The month March was named for the Roman god Mars because of his association with spring and fertility. Quirinus, the patron god of the military in times of peace, was often worshipped in conjunction with Mars. Janus, associated with new beginnings, was depicted as a two-faced god who presided over all that was double-edged.

January takes its name from this god because the month represents a time for looking backward and also forward to the future. His double-gated temple in the Forum was said to have kept its doors closed only in times of peace. Consequently, the doors of the temple rarely closed.

Vesta, goddess of the hearth fire, held a special status in the Roman pantheon. Vestal virgins, or virgins who took a 30-year vow of chastity, served as Vesta’s priestesses. Vesta’s priestesses attained a larger role in Roman society than other women.

They were often consulted in matters of state and were entrusted with sensitive documents, such as wills and treaties. After 30 years of chastity, vestal virgins could marry if they so wished. Other deities represented the agrarian and warlike culture of the Romans. The Lares, a purely Roman invention of house guardians, protected the fields and the home.

Saturn governed the sowing of seed. He was celebrated in the Saturnalia Festival (December 17–23), during which masters and slaves exchanged roles. Ceres protected the growth of grain, Pomona governed fruit, and Consus presided over the harvest.

As Rome conquered its neighbors, foreign gods and goddesses were added to the Roman pantheon. Conquered peoples were encouraged to continue the worship of native gods. Combined with an ever-increasing influx of new territories and foreigners visiting the city, Rome experienced the largest cultural diffusion of the time.

Consequently, Rome became religiously diverse. Divinities such as Minerva, Venus, Diana, Hercules, and Mithras, along with other lesser deities, were added to the Roman pantheon. Cults appeared in Rome that worshipped deities from as far away as Egypt. The worship of Isis, for example, became popular in Rome.

The Roman practice of accepting the gods of its conquered peoples allowed for greater control in the territories. It also gave Rome a comprehensive mythology, most of which was borrowed or adapted to fit earlier deities.

Though the Romans did not provide a well-defined mythology for their gods or for the creation of the world, they did create an elaborate mythology for the founding of Rome. Early myths concerning Rome’s founding were created with bits of historical fact mixed with mythical retellings. Tales of Rome’s first kings were almost completely mythical in nature.

Most of Roman myth concerns the first seven kings to rule Rome. The earliest myth about the founding of Rome was based on Rome’s first king, Romulus. According to the myth, Rhea Silvia the only daughter of Numitor, the king of Alba Longa, was destined to become a vestal virgin. Instead, she was raped by the god Mars.

She bore twins, Romulus and Remus, who were cast into the Tiber River.
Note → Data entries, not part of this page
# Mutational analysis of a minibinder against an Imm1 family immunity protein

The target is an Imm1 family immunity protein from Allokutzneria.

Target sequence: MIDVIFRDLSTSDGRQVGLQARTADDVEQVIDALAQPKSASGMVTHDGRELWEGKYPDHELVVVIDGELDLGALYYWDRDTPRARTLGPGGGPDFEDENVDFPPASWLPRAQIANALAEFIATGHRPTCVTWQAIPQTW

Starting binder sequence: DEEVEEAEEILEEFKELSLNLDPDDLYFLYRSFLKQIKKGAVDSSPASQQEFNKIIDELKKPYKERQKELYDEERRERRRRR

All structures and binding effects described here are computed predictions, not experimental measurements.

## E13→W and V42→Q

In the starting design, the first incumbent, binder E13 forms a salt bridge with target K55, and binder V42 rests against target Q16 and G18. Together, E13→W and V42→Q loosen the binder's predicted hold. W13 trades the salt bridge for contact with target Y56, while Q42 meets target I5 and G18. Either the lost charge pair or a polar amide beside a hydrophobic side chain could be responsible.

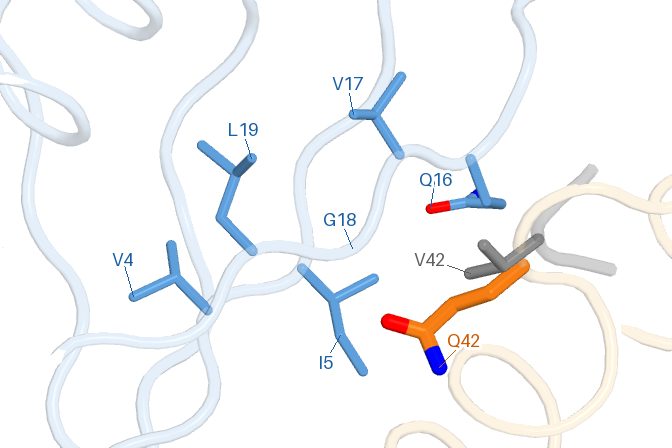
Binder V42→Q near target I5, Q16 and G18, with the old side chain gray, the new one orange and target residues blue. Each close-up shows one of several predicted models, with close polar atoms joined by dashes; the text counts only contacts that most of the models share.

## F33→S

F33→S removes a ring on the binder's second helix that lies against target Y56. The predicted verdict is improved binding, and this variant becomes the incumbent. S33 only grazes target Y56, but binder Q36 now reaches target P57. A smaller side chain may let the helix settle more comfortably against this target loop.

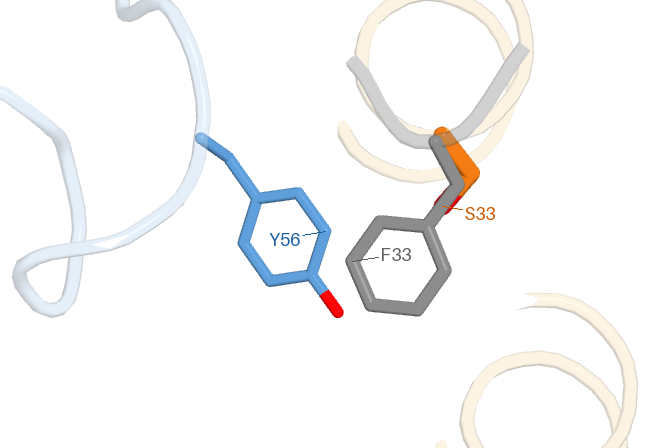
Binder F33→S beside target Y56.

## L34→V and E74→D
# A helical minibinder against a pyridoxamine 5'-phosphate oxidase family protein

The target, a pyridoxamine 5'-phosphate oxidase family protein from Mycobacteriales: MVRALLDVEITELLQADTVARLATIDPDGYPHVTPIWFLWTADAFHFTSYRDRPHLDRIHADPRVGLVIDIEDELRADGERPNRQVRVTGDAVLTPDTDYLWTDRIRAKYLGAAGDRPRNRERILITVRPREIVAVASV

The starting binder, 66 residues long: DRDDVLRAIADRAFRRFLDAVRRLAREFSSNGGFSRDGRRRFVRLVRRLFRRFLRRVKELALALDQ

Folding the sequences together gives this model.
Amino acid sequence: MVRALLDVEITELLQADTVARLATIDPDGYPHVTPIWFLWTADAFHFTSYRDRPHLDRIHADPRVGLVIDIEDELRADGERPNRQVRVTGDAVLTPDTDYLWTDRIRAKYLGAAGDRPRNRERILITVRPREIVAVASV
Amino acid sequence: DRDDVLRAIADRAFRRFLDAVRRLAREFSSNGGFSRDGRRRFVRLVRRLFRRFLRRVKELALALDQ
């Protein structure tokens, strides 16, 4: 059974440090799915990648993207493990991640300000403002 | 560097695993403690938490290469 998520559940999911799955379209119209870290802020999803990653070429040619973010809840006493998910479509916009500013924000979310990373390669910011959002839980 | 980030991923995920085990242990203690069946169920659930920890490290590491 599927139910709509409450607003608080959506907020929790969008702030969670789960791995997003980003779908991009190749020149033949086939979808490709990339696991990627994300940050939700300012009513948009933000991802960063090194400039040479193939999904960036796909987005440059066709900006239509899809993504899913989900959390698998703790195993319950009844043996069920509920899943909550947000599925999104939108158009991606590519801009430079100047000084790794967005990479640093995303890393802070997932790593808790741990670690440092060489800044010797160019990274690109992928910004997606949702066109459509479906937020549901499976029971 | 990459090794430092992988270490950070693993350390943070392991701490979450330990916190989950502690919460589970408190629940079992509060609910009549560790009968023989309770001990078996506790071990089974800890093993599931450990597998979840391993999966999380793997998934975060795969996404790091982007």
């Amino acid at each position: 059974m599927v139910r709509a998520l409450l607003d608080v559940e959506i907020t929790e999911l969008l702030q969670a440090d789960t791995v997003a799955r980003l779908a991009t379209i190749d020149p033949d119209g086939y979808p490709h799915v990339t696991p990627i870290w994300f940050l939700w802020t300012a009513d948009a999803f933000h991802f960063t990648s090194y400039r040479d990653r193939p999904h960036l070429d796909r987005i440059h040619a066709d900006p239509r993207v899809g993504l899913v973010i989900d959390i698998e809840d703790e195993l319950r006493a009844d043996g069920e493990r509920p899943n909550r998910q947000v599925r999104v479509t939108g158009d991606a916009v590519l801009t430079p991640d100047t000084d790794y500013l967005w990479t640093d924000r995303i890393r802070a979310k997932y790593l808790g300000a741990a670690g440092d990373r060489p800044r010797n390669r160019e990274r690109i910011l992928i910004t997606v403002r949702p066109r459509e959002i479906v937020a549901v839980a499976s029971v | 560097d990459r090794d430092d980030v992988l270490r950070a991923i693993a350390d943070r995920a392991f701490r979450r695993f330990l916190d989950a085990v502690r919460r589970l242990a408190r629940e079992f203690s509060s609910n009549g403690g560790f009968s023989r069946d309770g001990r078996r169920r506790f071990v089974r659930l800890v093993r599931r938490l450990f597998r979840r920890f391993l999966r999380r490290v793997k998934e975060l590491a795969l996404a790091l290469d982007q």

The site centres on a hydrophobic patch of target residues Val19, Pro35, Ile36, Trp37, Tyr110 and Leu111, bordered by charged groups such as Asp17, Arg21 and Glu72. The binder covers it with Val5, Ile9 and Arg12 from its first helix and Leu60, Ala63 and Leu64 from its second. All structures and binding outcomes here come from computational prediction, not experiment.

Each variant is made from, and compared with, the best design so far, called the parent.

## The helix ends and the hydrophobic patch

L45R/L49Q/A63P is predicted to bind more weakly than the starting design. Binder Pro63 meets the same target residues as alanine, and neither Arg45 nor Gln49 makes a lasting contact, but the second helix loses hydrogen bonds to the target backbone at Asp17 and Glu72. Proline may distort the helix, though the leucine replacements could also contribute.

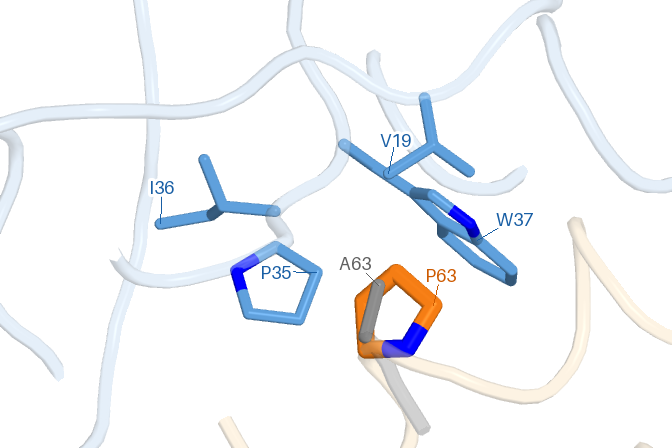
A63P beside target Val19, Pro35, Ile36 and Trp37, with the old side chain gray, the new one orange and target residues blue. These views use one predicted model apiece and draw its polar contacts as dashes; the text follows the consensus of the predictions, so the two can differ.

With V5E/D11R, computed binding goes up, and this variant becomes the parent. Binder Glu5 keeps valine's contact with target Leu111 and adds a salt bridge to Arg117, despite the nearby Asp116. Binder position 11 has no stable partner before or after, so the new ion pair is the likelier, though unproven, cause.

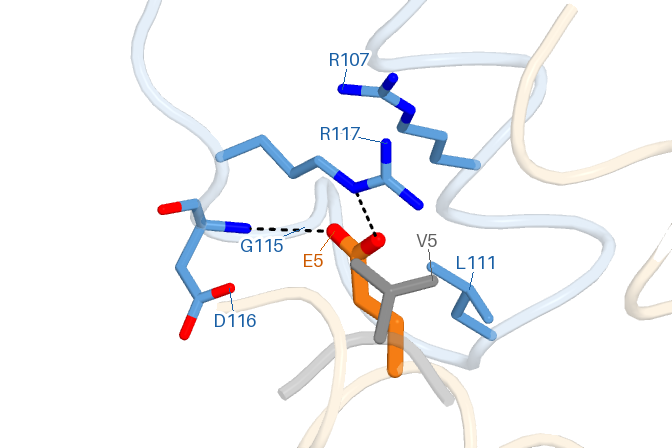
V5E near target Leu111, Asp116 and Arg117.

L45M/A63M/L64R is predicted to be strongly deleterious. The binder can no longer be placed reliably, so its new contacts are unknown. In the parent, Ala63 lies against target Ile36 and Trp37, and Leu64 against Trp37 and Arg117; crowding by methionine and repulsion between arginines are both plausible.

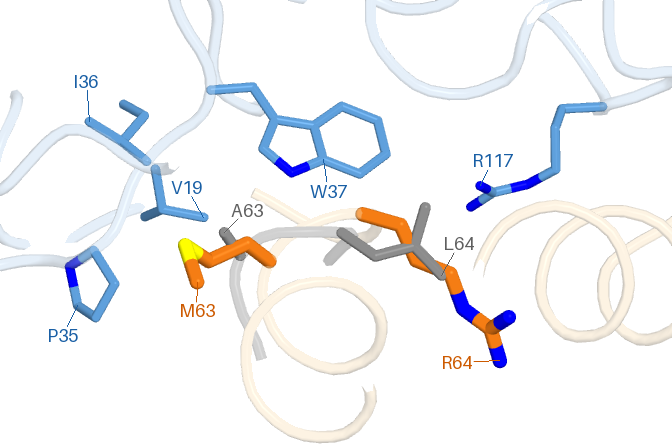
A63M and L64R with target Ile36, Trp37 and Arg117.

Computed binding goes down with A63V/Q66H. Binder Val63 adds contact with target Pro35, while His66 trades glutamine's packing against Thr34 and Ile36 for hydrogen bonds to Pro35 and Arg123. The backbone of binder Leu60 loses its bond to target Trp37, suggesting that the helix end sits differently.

To ensure that his sons would survive, Mars sent a she-wolf to care for the twins. Eventually, a shepherd named Faustulus discovered Romulus and Remus, and he raised them as shepherds.

The twins eventually set out to found their own city. A dispute arose between them, and Romulus murdered Remus. Romulus ruled Rome, and the city flourished. However, the city lacked enough women. Romulus solved the problem by kidnapping some Sabine women. The kidnapped women saved the city from war by claiming they were happier with their newfound husbands.

After a reign of 40 years Romulus ascended to the heavens to become the war god Quirinus. Borrowing from the Greeks, later renditions of the Romulus and Remus myth trace the lineage of Romulus and Remus back to the surviving prince of Troy, Aeneas.

The original Roman pantheon and myth is often obscured by the later Greco-Roman mythology. Romans were deeply religious but being a practical people lacked the imagination to create a myriad of personalities to compliment their deities.

As Rome came into contact with other cultures, their mythology was enhanced. The Romans adopted the heroes and deities of others, borrowing the elaborate myths and humanlike personalities that accompanied them.